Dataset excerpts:
↓

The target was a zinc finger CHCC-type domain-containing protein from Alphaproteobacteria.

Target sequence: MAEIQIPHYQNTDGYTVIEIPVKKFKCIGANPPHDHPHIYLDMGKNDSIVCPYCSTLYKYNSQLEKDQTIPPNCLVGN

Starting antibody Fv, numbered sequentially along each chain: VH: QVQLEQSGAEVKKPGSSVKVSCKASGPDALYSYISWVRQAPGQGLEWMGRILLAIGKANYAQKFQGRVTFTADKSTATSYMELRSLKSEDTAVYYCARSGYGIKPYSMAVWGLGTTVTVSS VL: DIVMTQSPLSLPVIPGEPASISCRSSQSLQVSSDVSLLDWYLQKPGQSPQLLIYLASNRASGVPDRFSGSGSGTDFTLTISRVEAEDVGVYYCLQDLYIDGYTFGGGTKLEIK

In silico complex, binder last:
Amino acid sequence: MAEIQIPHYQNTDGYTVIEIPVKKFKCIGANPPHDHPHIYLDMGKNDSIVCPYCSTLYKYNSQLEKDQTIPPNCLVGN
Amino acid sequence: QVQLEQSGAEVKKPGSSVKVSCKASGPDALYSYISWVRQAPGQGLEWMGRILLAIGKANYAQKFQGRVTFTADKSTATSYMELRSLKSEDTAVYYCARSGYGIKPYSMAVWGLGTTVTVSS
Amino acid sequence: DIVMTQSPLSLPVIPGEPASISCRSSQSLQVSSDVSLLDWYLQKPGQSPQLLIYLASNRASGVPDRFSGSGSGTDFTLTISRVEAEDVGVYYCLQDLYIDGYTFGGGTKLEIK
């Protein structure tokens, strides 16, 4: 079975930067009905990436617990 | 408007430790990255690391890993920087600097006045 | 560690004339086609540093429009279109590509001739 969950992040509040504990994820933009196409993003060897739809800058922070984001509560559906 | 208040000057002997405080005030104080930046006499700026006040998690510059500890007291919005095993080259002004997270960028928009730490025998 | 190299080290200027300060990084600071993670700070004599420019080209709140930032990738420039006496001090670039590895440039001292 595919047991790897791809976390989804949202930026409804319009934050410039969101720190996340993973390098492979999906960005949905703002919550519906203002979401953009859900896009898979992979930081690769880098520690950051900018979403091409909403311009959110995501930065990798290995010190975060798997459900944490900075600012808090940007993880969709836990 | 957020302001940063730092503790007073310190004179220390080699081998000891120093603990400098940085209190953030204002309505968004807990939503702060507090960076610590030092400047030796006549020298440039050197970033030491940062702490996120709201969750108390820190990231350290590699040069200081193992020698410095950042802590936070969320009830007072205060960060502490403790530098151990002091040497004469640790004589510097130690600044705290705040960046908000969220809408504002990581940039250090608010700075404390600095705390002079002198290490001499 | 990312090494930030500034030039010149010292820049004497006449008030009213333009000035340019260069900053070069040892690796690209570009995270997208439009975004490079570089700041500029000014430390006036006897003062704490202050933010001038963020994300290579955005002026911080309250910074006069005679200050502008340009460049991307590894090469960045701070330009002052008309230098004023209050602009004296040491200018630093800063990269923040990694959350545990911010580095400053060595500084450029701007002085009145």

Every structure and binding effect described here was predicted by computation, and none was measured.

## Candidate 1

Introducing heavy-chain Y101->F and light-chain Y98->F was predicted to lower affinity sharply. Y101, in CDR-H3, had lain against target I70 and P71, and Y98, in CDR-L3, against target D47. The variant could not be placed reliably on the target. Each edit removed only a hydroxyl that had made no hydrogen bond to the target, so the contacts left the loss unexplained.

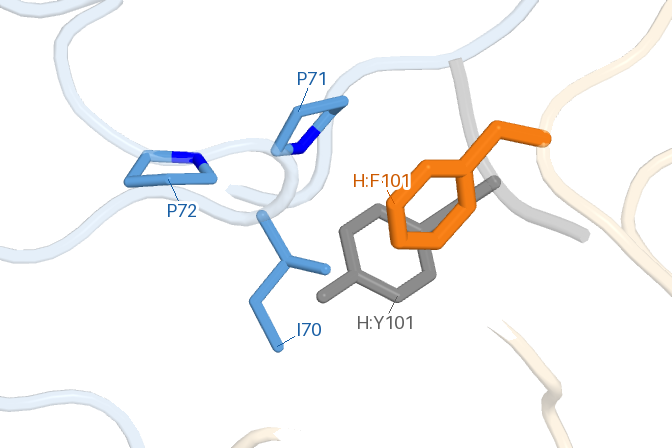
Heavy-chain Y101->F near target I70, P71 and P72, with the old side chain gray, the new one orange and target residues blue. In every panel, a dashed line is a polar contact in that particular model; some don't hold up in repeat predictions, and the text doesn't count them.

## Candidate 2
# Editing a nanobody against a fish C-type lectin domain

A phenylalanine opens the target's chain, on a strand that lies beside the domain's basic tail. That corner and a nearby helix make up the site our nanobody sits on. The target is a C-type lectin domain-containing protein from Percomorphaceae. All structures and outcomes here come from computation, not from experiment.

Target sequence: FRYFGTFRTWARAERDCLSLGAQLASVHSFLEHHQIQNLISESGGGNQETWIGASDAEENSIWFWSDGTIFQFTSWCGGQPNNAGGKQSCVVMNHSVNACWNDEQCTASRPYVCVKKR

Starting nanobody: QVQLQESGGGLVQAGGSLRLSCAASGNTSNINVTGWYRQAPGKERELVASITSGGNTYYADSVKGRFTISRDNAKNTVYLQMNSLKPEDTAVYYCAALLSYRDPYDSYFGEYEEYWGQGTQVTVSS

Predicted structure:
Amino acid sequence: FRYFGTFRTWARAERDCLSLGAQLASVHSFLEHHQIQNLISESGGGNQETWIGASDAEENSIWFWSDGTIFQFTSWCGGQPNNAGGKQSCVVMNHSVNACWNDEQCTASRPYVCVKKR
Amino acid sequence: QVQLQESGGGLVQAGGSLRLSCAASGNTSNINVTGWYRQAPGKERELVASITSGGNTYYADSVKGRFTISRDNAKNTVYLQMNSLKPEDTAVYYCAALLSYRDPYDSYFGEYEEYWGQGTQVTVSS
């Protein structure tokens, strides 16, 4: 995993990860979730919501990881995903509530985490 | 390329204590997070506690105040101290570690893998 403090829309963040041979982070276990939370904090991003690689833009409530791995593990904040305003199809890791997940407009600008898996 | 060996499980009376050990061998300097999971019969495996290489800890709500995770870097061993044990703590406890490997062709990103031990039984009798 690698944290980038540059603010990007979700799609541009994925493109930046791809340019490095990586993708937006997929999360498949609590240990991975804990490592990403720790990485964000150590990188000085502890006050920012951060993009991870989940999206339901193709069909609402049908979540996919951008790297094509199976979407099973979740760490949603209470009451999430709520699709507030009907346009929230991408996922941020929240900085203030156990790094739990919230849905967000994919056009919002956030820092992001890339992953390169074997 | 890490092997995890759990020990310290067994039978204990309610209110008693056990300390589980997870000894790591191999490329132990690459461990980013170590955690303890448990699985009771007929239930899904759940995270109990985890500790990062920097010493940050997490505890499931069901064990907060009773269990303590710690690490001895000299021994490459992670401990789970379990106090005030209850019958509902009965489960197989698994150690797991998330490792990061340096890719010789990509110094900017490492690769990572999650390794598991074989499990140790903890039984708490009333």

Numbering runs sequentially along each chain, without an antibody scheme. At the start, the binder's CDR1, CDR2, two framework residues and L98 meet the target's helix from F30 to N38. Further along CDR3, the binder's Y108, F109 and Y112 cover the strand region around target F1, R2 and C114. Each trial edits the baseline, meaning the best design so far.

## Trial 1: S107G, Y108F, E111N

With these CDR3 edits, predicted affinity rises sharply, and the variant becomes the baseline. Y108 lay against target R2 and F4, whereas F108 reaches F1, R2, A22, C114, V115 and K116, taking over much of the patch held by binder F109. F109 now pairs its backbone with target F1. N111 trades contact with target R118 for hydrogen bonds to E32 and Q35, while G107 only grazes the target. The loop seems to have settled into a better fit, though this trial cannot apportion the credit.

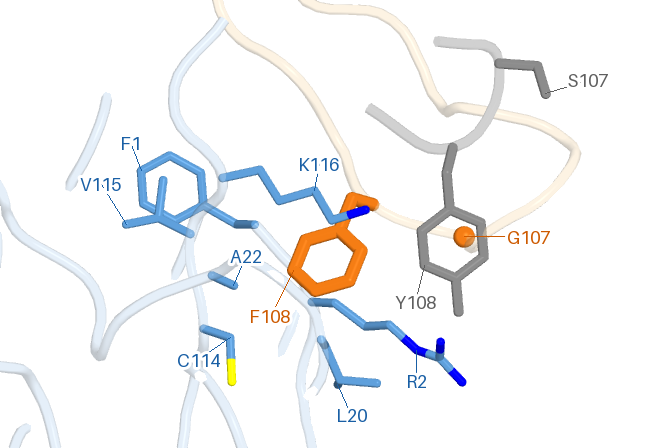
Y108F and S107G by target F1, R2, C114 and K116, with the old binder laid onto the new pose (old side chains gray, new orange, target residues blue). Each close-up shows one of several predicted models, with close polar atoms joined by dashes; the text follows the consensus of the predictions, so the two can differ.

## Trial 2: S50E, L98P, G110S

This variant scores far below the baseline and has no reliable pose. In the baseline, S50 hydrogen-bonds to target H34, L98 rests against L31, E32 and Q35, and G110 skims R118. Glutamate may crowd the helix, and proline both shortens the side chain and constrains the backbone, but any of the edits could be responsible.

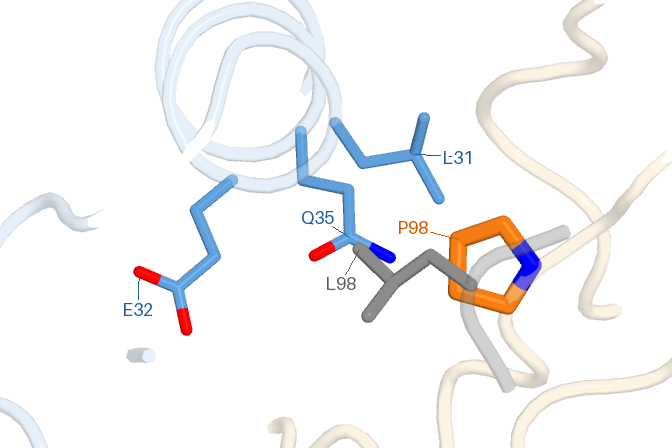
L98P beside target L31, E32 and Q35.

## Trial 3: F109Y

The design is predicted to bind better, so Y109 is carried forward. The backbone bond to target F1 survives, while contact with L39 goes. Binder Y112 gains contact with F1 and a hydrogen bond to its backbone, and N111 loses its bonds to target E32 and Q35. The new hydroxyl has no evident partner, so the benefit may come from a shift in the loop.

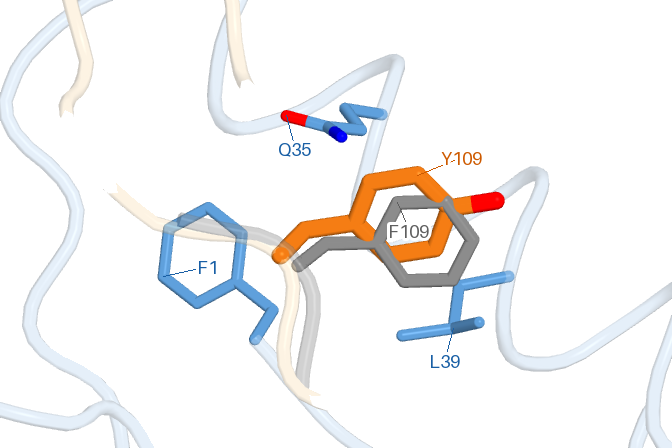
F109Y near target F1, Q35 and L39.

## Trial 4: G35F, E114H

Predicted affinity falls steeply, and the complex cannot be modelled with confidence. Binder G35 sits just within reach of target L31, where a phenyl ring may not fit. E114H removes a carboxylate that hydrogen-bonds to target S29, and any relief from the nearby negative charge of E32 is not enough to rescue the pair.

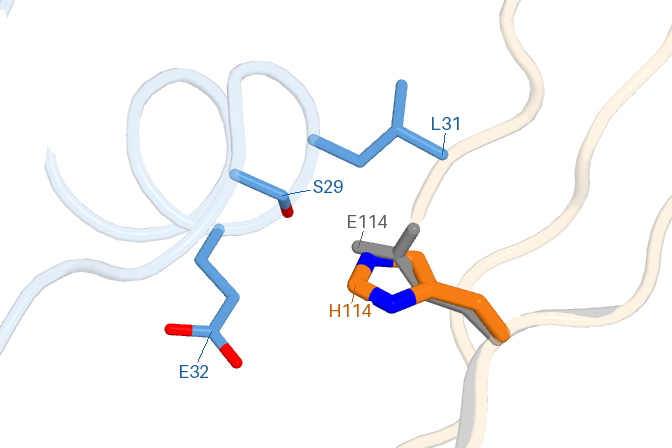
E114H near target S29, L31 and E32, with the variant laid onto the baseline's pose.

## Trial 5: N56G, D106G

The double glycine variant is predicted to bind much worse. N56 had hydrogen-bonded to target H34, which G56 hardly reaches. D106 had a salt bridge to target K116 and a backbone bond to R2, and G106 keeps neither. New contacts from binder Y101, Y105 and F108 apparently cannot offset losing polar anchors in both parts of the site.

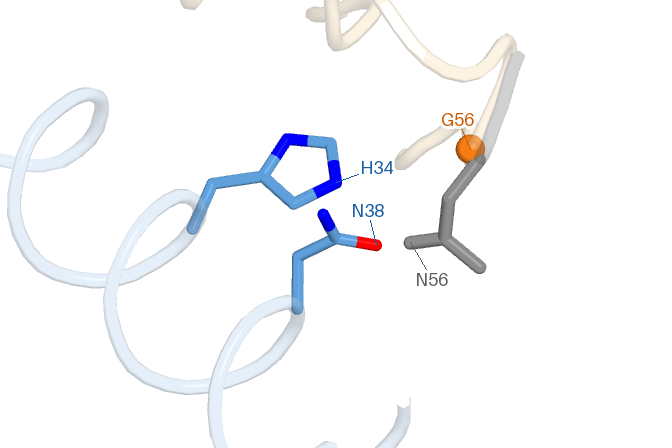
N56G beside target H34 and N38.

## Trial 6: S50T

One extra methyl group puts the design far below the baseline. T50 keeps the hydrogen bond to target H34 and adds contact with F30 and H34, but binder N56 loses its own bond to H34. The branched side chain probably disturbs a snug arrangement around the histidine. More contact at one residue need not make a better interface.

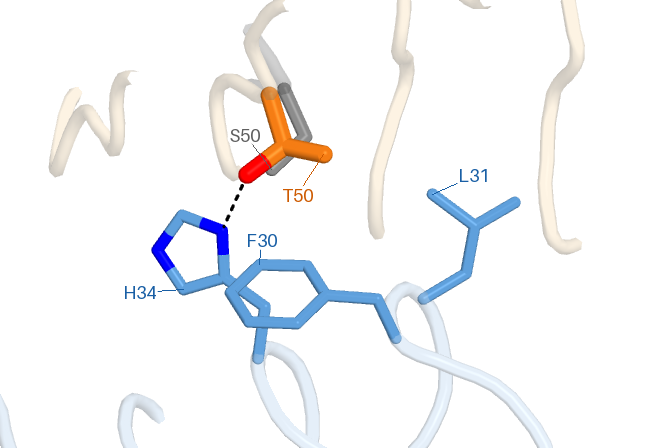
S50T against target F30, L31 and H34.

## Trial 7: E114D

↑

Description of the task.
Answer with a number only: how many lines above have the word "FRYFGTFRTWARAERDCLSLGAQLASVHSFLEHHQIQNLISESGGGNQETWIGASDAEENSIWFWSDGTIFQFTSWCGGQPNNAGGKQSCVVMNHSVNACWNDEQCTASRPYVCVKKR"?

Exercise result.
2